The only platform featured here without any kind of instant messaging – oh, the horror – Trello works as well for one person as it does for dozens of collaborators. Trello looks like Pinterest – it's a visual to-do list on a virtual pin-board where cards can be swapped, reordered, edited, tagged and assigned to someone else to deal with. In short, Trello is flexibility defined.
The most visual of all task management platforms, Trello is constructed around cards that can be dynamically rearranged and prioritised, much like in the writing software Scrivener, which this article was written using.

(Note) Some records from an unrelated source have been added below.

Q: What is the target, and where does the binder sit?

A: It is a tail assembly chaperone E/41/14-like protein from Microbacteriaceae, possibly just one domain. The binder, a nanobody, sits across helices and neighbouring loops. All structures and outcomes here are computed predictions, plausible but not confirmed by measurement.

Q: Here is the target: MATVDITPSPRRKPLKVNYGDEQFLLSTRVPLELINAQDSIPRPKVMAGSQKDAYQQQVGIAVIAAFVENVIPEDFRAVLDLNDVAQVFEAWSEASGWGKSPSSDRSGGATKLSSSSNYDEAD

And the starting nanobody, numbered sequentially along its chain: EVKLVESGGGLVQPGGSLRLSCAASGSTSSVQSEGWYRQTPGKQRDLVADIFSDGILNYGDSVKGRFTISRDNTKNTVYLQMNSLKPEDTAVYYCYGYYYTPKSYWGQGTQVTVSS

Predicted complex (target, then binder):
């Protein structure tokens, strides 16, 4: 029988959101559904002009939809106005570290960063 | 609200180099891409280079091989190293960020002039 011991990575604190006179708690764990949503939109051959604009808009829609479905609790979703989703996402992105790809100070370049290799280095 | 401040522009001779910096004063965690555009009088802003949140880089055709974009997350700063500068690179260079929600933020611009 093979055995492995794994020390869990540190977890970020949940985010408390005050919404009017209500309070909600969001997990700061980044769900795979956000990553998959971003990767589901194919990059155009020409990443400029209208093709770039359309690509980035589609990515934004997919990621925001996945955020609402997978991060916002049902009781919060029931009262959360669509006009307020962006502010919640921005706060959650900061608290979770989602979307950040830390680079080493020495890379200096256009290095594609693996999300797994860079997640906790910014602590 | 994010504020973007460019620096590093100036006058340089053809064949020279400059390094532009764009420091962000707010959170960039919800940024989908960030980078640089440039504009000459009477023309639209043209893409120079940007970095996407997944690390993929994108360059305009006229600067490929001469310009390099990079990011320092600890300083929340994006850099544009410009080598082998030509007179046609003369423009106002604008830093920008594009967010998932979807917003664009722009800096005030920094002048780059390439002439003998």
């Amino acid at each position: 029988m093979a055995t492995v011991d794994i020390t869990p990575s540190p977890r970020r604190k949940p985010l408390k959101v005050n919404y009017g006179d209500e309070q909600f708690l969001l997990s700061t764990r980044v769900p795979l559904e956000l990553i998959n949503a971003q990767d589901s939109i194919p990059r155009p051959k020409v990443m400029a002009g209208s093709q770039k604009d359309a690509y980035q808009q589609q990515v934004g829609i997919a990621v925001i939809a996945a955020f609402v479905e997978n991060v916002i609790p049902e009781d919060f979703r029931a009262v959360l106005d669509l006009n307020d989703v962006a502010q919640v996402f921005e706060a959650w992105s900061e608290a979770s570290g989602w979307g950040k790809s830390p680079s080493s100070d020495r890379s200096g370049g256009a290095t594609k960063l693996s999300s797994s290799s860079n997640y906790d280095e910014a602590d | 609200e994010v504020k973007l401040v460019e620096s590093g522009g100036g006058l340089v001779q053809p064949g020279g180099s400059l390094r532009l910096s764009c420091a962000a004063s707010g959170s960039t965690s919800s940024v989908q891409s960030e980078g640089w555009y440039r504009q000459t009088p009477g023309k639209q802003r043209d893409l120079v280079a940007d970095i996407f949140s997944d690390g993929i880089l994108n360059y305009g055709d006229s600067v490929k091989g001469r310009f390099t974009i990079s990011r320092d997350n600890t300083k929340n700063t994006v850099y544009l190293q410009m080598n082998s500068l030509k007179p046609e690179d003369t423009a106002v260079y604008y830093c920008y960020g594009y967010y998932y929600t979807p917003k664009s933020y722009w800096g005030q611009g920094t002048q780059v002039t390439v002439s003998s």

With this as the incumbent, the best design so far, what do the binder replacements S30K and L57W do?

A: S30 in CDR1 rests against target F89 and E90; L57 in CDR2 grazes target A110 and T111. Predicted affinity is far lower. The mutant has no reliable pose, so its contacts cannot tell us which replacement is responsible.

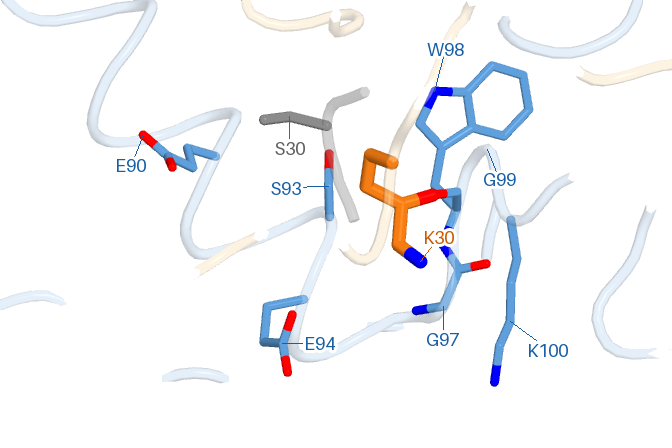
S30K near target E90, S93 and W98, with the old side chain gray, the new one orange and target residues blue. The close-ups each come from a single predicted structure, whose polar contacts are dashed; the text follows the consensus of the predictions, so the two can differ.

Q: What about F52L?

It integrates with other apps, though it's perhaps not far away enough from the myriad to-do apps (think Remember The Milk, Wunderlist, or Any.do) to justify being talked up as the future of the collaborative workplace. And, honestly, some IM might help it.
Designed to take the hassle out of to-do lists, task management software Trello is less about teamwork and more about, well, work. Trello is also embracing the Apple Watch; its app will allow cards to be added in-wrist, and will funnel notifications, too.
Managing tasks and workflow is what Asana is all about, but it also has an element of team communications. Projects and groups can be created, tasks assigned to various users, deadlines added, notes attached, and statuses logged. Tags are possible, and so are documents attachments. If everyone working on a project uses Asana, there's no need for email, though it is also possible to set up email notifications.
Asana is an incredibly simple tool to use, but it's a bit of a standalone affair – there's no way to schedule meetings, make calls within it, or integrate it with other apps, which does make it a bit of an island. Asana is free for 15 members.